Write the data out again exactly, with no pictures.

[EXERCISE MATERIAL — start]

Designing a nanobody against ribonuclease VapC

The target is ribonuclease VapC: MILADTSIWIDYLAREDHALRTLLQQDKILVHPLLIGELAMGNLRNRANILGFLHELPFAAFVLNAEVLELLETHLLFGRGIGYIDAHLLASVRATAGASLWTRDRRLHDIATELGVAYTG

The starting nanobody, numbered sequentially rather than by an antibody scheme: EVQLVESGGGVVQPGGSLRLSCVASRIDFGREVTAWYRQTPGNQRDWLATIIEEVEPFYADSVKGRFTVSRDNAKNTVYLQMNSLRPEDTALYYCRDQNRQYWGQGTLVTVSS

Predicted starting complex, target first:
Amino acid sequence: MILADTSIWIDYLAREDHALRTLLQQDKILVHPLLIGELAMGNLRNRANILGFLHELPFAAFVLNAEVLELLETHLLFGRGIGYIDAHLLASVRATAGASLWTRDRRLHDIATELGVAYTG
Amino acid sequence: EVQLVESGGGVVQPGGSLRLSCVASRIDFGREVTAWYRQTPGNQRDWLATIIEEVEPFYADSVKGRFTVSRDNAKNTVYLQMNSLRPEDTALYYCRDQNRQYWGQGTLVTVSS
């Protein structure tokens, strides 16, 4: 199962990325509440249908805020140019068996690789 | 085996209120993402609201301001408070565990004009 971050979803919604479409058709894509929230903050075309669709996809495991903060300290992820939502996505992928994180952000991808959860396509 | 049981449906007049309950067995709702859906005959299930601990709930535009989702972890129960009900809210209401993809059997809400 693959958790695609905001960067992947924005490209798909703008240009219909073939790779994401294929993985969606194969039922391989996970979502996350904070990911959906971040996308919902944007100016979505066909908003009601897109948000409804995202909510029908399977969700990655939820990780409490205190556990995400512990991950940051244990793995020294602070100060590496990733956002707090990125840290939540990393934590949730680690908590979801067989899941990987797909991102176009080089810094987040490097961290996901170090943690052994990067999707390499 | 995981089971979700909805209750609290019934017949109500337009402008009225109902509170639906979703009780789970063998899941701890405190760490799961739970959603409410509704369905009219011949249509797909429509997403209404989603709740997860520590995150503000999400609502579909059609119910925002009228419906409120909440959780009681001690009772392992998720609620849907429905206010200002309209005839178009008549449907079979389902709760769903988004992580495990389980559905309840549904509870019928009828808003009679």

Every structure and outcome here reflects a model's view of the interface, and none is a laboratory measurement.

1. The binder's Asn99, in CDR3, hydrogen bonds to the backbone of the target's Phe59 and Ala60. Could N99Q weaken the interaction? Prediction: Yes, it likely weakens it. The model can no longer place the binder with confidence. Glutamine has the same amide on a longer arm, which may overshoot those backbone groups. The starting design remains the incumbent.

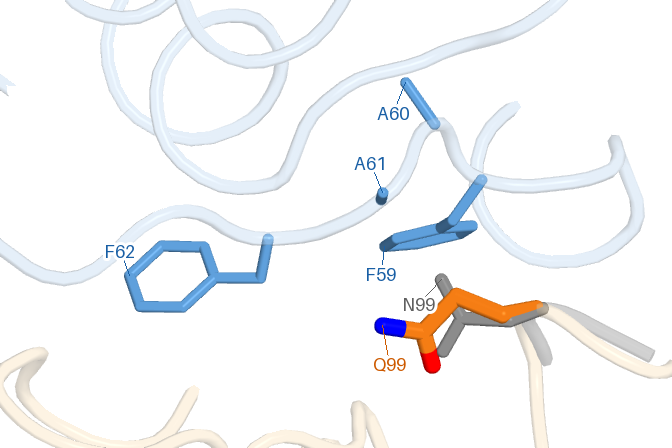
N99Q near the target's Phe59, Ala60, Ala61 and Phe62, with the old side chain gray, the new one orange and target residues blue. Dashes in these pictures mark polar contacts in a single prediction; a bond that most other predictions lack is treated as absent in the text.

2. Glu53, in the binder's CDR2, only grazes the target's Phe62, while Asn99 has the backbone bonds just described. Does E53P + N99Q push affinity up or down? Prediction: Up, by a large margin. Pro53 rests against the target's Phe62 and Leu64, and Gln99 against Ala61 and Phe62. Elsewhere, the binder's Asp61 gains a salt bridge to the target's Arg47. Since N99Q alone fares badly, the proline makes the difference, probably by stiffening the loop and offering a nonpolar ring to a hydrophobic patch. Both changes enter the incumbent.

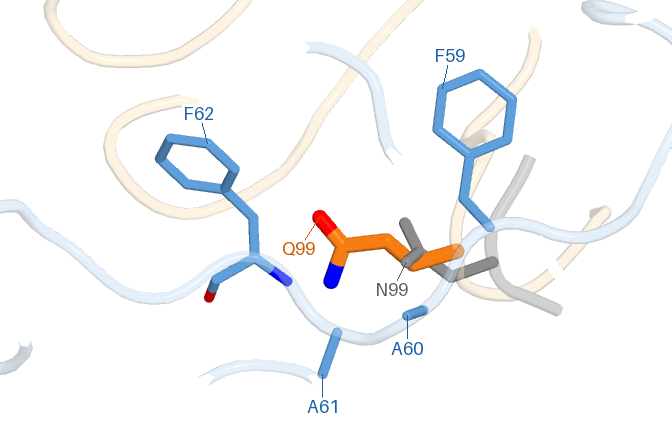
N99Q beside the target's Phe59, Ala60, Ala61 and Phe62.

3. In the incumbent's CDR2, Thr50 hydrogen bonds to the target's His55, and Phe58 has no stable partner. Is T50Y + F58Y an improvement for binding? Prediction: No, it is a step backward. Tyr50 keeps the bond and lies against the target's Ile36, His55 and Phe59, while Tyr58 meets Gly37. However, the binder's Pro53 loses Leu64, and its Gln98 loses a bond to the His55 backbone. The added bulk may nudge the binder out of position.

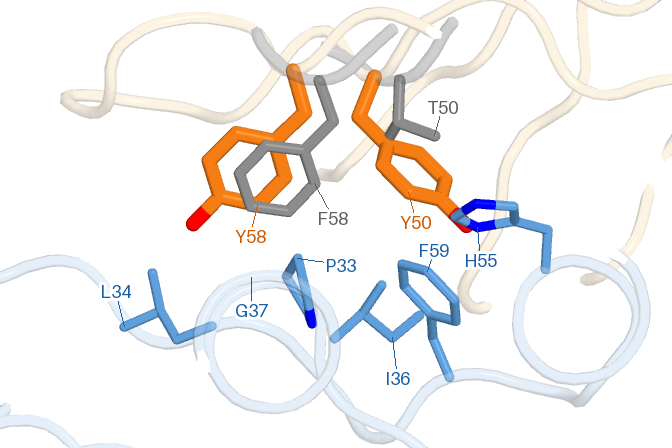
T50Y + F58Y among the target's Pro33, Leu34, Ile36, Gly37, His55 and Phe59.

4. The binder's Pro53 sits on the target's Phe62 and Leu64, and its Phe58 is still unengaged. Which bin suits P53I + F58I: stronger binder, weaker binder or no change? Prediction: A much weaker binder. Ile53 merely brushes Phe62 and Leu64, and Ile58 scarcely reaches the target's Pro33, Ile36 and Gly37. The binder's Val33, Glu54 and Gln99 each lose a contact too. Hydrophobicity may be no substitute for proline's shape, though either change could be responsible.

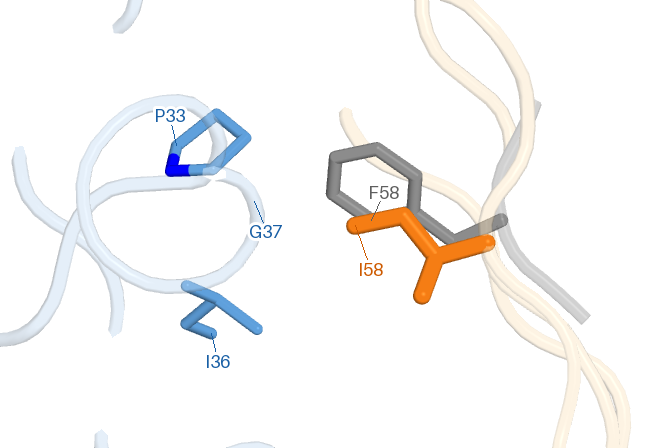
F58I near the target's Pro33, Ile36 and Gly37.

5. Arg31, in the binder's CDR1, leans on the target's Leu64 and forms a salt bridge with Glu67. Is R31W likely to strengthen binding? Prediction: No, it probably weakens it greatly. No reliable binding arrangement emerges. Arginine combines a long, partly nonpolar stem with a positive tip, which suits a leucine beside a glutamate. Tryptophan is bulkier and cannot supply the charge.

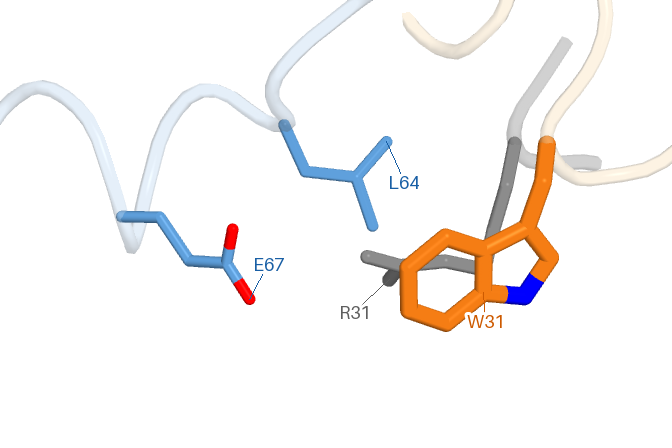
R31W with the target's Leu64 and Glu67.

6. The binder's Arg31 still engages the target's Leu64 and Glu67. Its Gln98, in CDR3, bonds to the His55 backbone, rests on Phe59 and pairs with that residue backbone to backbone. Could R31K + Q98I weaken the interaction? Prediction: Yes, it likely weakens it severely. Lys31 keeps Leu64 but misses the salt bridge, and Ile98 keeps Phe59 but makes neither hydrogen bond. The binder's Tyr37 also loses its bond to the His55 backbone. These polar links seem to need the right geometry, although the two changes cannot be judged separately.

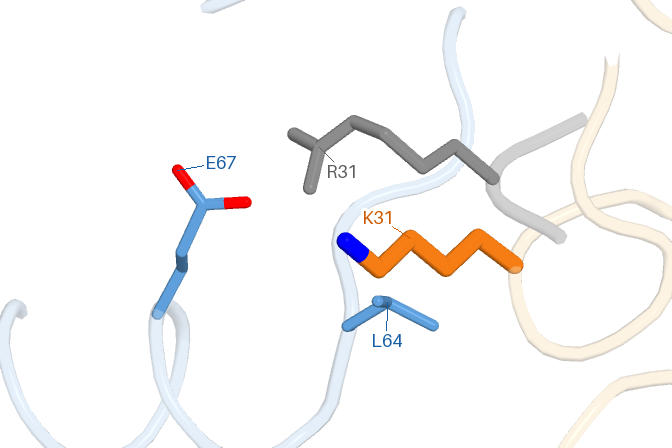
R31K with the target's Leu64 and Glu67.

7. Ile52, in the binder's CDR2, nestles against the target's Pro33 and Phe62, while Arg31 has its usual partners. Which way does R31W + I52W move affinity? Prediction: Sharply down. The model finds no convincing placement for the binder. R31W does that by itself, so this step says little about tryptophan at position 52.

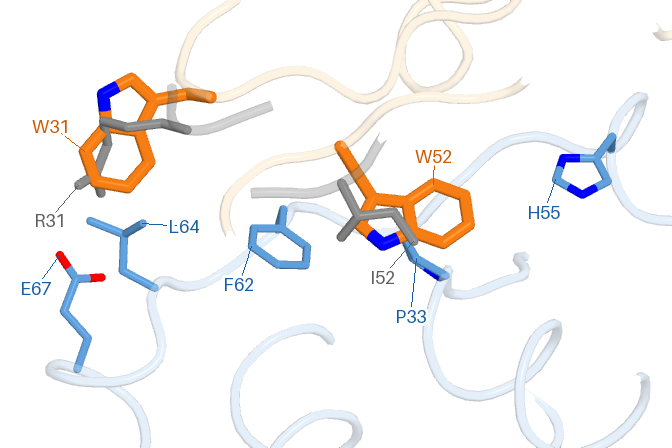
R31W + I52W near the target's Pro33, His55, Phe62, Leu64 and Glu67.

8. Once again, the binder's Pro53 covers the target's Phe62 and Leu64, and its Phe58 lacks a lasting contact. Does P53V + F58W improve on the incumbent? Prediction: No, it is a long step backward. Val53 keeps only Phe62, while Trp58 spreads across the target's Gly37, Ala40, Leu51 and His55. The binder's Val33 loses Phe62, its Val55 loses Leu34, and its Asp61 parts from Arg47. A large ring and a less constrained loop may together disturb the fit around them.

[EXERCISE MATERIAL — finish]

> [ANSWER BELOW]:
Designing a nanobody against ribonuclease VapC

The target is ribonuclease VapC: MILADTSIWIDYLAREDHALRTLLQQDKILVHPLLIGELAMGNLRNRANILGFLHELPFAAFVLNAEVLELLETHLLFGRGIGYIDAHLLASVRATAGASLWTRDRRLHDIATELGVAYTG

The starting nanobody, numbered sequentially rather than by an antibody scheme: EVQLVESGGGVVQPGGSLRLSCVASRIDFGREVTAWYRQTPGNQRDWLATIIEEVEPFYADSVKGRFTVSRDNAKNTVYLQMNSLRPEDTALYYCRDQNRQYWGQGTLVTVSS

Predicted starting complex, target first:
Amino acid sequence: MILADTSIWIDYLAREDHALRTLLQQDKILVHPLLIGELAMGNLRNRANILGFLHELPFAAFVLNAEVLELLETHLLFGRGIGYIDAHLLASVRATAGASLWTRDRRLHDIATELGVAYTG
Amino acid sequence: EVQLVESGGGVVQPGGSLRLSCVASRIDFGREVTAWYRQTPGNQRDWLATIIEEVEPFYADSVKGRFTVSRDNAKNTVYLQMNSLRPEDTALYYCRDQNRQYWGQGTLVTVSS
């Protein structure tokens, strides 16, 4: 199962990325509440249908805020140019068996690789 | 085996209120993402609201301001408070565990004009 971050979803919604479409058709894509929230903050075309669709996809495991903060300290992820939502996505992928994180952000991808959860396509 | 049981449906007049309950067995709702859906005959299930601990709930535009989702972890129960009900809210209401993809059997809400 693959958790695609905001960067992947924005490209798909703008240009219909073939790779994401294929993985969606194969039922391989996970979502996350904070990911959906971040996308919902944007100016979505066909908003009601897109948000409804995202909510029908399977969700990655939820990780409490205190556990995400512990991950940051244990793995020294602070100060590496990733956002707090990125840290939540990393934590949730680690908590979801067989899941990987797909991102176009080089810094987040490097961290996901170090943690052994990067999707390499 | 995981089971979700909805209750609290019934017949109500337009402008009225109902509170639906979703009780789970063998899941701890405190760490799961739970959603409410509704369905009219011949249509797909429509997403209404989603709740997860520590995150503000999400609502579909059609119910925002009228419906409120909440959780009681001690009772392992998720609620849907429905206010200002309209005839178009008549449907079979389902709760769903988004992580495990389980559905309840549904509870019928009828808003009679």

Every structure and outcome here reflects a model's view of the interface, and none is a laboratory measurement.

1. The binder's Asn99, in CDR3, hydrogen bonds to the backbone of the target's Phe59 and Ala60. Could N99Q weaken the interaction? Prediction: Yes, it likely weakens it. The model can no longer place the binder with confidence. Glutamine has the same amide on a longer arm, which may overshoot those backbone groups. The starting design remains the incumbent.

N99Q near the target's Phe59, Ala60, Ala61 and Phe62, with the old side chain gray, the new one orange and target residues blue. Dashes in these pictures mark polar contacts in a single prediction; a bond that most other predictions lack is treated as absent in the text.

2. Glu53, in the binder's CDR2, only grazes the target's Phe62, while Asn99 has the backbone bonds just described. Does E53P + N99Q push affinity up or down? Prediction: Up, by a large margin. Pro53 rests against the target's Phe62 and Leu64, and Gln99 against Ala61 and Phe62. Elsewhere, the binder's Asp61 gains a salt bridge to the target's Arg47. Since N99Q alone fares badly, the proline makes the difference, probably by stiffening the loop and offering a nonpolar ring to a hydrophobic patch. Both changes enter the incumbent.

N99Q beside the target's Phe59, Ala60, Ala61 and Phe62.

3. In the incumbent's CDR2, Thr50 hydrogen bonds to the target's His55, and Phe58 has no stable partner. Is T50Y + F58Y an improvement for binding? Prediction: No, it is a step backward. Tyr50 keeps the bond and lies against the target's Ile36, His55 and Phe59, while Tyr58 meets Gly37. However, the binder's Pro53 loses Leu64, and its Gln98 loses a bond to the His55 backbone. The added bulk may nudge the binder out of position.

T50Y + F58Y among the target's Pro33, Leu34, Ile36, Gly37, His55 and Phe59.

4. The binder's Pro53 sits on the target's Phe62 and Leu64, and its Phe58 is still unengaged. Which bin suits P53I + F58I: stronger binder, weaker binder or no change? Prediction: A much weaker binder. Ile53 merely brushes Phe62 and Leu64, and Ile58 scarcely reaches the target's Pro33, Ile36 and Gly37. The binder's Val33, Glu54 and Gln99 each lose a contact too. Hydrophobicity may be no substitute for proline's shape, though either change could be responsible.

F58I near the target's Pro33, Ile36 and Gly37.

5. Arg31, in the binder's CDR1, leans on the target's Leu64 and forms a salt bridge with Glu67. Is R31W likely to strengthen binding? Prediction: No, it probably weakens it greatly. No reliable binding arrangement emerges. Arginine combines a long, partly nonpolar stem with a positive tip, which suits a leucine beside a glutamate. Tryptophan is bulkier and cannot supply the charge.

R31W with the target's Leu64 and Glu67.

6. The binder's Arg31 still engages the target's Leu64 and Glu67. Its Gln98, in CDR3, bonds to the His55 backbone, rests on Phe59 and pairs with that residue backbone to backbone. Could R31K + Q98I weaken the interaction? Prediction: Yes, it likely weakens it severely. Lys31 keeps Leu64 but misses the salt bridge, and Ile98 keeps Phe59 but makes neither hydrogen bond. The binder's Tyr37 also loses its bond to the His55 backbone. These polar links seem to need the right geometry, although the two changes cannot be judged separately.

R31K with the target's Leu64 and Glu67.

7. Ile52, in the binder's CDR2, nestles against the target's Pro33 and Phe62, while Arg31 has its usual partners. Which way does R31W + I52W move affinity? Prediction: Sharply down. The model finds no convincing placement for the binder. R31W does that by itself, so this step says little about tryptophan at position 52.

R31W + I52W near the target's Pro33, His55, Phe62, Leu64 and Glu67.

8. Once again, the binder's Pro53 covers the target's Phe62 and Leu64, and its Phe58 lacks a lasting contact. Does P53V + F58W improve on the incumbent? Prediction: No, it is a long step backward. Val53 keeps only Phe62, while Trp58 spreads across the target's Gly37, Ala40, Leu51 and His55. The binder's Val33 loses Phe62, its Val55 loses Leu34, and its Asp61 parts from Arg47. A large ring and a less constrained loop may together disturb the fit around them.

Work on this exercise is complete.